Los libertarios y su prédica del libre mercado y libertad individual han visto un aumento sustancial en seguidores desde que Ron Paul sorprendiera a los medios con su desempeño en las primarias republicanas de 2012.  Aunque están  lejos de ser una amenaza para los dos partidos, no es menos cierto que en las próximas elecciones pueden superar el umbral del doble digito. Algo nunca antes visto desde  el fenómeno de Ross Perot en los 90, quien desinflo la candidatura de Bush padre ante Bill Clinton al obtener un 19 por ciento de votos   o como no olvidar el intento de Ralph Nader de atrapar votos de los demócratas en el 2000.  Sabemos que Johnson puede quitarle votos a Trump, pero igualmente lo puede hacer con los demócratas. Sus posturas liberales como legalización de la marihuana, y la no intervención militar en el extranjero pueden ser posiciones atractivas a muchos votantes de Bernie Sanders que no confían mucho en la ex primera dama.

Por primera vez en muchos anos los libertarios tienen la oportunidad dorada para hacerse sentir en una elección principal. Pero depende de cómo hagan sus estrategias para realmente ser decisivos ante dos candidatos con números negativos en popularidad.
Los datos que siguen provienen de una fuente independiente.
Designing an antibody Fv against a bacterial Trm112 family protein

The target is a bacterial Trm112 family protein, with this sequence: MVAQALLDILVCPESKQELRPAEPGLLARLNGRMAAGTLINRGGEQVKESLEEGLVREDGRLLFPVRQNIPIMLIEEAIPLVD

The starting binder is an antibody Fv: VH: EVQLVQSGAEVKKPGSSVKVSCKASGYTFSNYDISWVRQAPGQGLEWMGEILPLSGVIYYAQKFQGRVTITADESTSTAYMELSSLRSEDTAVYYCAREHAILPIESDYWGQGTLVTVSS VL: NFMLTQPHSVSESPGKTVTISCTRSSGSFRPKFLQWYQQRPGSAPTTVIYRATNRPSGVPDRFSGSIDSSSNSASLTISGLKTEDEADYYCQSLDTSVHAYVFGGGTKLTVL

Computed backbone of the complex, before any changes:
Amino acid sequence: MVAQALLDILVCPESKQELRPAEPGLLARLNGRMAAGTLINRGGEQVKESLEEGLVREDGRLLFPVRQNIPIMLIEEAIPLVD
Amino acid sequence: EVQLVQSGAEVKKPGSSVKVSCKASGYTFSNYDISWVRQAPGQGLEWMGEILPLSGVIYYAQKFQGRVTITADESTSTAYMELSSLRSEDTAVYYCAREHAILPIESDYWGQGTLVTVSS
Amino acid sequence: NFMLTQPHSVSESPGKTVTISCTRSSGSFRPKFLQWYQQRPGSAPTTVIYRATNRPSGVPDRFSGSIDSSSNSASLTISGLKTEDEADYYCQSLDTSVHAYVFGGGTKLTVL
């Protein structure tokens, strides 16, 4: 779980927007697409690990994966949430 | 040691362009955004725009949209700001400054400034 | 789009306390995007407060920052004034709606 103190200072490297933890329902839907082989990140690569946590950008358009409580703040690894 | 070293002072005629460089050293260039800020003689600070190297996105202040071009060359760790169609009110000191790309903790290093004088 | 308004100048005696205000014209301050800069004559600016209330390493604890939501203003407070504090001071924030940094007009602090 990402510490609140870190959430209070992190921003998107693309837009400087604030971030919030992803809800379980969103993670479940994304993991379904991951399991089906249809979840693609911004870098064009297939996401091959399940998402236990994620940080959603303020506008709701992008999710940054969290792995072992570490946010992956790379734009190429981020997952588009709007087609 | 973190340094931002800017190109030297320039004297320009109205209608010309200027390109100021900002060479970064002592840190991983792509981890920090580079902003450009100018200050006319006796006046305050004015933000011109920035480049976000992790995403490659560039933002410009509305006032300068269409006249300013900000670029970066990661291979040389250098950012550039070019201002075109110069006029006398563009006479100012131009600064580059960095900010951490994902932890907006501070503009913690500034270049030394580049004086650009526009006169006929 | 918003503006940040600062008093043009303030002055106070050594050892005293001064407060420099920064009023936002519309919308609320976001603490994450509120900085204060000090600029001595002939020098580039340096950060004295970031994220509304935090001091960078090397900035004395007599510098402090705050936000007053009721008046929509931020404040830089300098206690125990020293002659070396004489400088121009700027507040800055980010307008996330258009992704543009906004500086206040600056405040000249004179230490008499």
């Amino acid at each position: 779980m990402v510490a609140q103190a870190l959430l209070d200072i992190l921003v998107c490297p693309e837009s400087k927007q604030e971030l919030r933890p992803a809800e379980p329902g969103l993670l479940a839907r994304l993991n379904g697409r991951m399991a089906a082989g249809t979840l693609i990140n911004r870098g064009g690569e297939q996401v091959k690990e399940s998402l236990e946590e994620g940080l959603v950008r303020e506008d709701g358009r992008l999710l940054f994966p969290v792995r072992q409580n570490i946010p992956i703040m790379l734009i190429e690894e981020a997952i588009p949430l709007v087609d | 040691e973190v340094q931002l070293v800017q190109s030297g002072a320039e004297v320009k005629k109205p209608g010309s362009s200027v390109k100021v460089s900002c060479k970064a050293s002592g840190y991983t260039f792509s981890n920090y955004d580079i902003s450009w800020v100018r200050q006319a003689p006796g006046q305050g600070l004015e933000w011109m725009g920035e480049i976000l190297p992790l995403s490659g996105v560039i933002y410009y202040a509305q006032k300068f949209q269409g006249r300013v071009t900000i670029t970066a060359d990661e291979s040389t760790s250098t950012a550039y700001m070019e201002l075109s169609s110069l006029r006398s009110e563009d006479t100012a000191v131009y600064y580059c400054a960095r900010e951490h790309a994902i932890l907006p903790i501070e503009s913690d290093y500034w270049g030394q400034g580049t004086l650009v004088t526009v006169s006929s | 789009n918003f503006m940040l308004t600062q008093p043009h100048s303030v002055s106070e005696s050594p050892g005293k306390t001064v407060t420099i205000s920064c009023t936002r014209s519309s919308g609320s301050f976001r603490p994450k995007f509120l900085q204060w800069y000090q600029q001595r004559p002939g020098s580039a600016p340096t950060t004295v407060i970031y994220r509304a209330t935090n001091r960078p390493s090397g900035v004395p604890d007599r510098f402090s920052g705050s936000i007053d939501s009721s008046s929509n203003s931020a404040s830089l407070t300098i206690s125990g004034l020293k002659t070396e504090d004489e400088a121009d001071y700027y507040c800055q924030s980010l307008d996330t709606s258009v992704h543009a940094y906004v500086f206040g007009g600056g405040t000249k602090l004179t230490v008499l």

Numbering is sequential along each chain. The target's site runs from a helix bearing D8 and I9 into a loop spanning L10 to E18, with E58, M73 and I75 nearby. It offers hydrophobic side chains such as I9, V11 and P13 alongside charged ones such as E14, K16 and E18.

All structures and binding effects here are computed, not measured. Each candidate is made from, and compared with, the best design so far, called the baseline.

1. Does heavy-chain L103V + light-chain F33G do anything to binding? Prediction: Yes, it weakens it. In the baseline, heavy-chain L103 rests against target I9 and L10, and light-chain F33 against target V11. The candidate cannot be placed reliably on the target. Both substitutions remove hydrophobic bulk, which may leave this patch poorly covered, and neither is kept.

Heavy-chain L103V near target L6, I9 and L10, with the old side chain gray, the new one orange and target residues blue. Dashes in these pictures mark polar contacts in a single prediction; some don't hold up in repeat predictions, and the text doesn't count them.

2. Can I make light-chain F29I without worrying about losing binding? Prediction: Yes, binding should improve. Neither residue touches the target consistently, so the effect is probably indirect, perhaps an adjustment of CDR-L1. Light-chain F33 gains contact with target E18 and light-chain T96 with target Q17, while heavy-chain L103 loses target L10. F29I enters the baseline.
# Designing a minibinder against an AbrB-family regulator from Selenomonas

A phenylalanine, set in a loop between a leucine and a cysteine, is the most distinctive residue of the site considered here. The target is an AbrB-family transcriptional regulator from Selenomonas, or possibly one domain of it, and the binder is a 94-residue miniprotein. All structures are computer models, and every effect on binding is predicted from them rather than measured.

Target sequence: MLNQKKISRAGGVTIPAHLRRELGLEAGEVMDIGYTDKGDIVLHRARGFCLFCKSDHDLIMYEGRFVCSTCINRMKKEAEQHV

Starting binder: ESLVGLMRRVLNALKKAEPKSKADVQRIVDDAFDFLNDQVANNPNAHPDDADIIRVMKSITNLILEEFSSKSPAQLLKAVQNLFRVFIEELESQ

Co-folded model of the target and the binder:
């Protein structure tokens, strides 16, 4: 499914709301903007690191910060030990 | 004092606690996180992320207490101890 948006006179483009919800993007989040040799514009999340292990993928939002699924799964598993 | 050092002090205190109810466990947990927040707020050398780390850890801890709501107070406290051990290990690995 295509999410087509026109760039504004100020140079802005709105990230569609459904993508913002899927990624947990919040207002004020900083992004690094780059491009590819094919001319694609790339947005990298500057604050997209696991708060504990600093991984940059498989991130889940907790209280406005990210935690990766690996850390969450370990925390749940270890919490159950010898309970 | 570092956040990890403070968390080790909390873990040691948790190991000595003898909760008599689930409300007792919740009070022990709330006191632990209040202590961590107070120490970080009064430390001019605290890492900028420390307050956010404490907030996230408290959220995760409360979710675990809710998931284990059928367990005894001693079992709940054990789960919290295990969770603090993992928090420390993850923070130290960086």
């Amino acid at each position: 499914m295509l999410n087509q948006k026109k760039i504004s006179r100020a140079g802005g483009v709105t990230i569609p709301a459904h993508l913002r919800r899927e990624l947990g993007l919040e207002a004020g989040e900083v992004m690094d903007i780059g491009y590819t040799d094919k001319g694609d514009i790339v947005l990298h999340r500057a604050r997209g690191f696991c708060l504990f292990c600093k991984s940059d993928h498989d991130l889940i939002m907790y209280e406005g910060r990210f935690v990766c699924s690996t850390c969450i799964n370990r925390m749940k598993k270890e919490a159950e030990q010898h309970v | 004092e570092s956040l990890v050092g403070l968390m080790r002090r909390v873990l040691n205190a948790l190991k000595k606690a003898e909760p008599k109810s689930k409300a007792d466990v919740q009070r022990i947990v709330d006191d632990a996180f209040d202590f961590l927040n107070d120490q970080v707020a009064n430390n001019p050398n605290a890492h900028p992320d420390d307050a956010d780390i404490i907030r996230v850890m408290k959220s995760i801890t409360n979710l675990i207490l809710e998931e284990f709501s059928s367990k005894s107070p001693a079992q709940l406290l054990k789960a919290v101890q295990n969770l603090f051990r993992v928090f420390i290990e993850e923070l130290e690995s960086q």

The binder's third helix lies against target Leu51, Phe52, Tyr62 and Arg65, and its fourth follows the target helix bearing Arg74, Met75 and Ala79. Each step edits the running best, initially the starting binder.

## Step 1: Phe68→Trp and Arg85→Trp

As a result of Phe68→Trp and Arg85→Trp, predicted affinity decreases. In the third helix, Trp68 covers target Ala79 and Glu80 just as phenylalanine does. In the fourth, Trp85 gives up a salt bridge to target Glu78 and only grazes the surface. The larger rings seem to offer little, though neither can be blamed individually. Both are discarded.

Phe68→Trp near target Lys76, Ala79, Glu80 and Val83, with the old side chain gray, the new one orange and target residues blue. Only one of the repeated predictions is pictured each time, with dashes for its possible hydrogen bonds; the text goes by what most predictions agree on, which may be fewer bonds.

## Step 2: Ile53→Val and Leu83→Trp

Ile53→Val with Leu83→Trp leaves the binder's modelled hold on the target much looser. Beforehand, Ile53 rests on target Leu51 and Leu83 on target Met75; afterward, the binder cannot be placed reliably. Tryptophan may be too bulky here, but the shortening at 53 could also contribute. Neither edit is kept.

La disfuncionalidad del Congreso sumado a la división notoria en el liderato republicano han contribuido a que muchos electores empiecen a ver a otras alternativas políticas. De ese descontento surge Trump y Sanders, dos muchachones que prometen revolución  y una agitación política en Washington. El multipartidismo es algo que ya en España ha dado de que hablar con la irrupción de nuevas fuerzas en el Parlamento  y ni hablar de los frentes y alianzas en América Latina. Hablar de esto  en Estados Unidos es quedarse en la ilusión.

Sabemos que competir en cobertura mediática con Trump es como tratar de ganarle una carrera a Usain Bolt. Pero no hay excusas en siglo 21 para llegar a la gente de a pie.  El cambio trascendental de hacer campanas ha cambiado sustancialmente y es a partir de las redes sociales que tanto el Partido Libertario y Verde han sumado seguidores. No digo que ellos ganaran una elección en las próximas dos o tres elecciones. Mas allá de ganar o perder  lo que es vital para la democracia es que ellos tengan una oportunidad de ser escuchados en un país saturado por el bipartidismo.

En noviembre de 2016 los partidos minoritarios tienen la hora cero para de una vez y por todas demostrarle al público estadounidense de que son tan viables y serios en sus propuestas como los rojos y azules que han gobernado por los últimos 100 años a la nación estadounidense.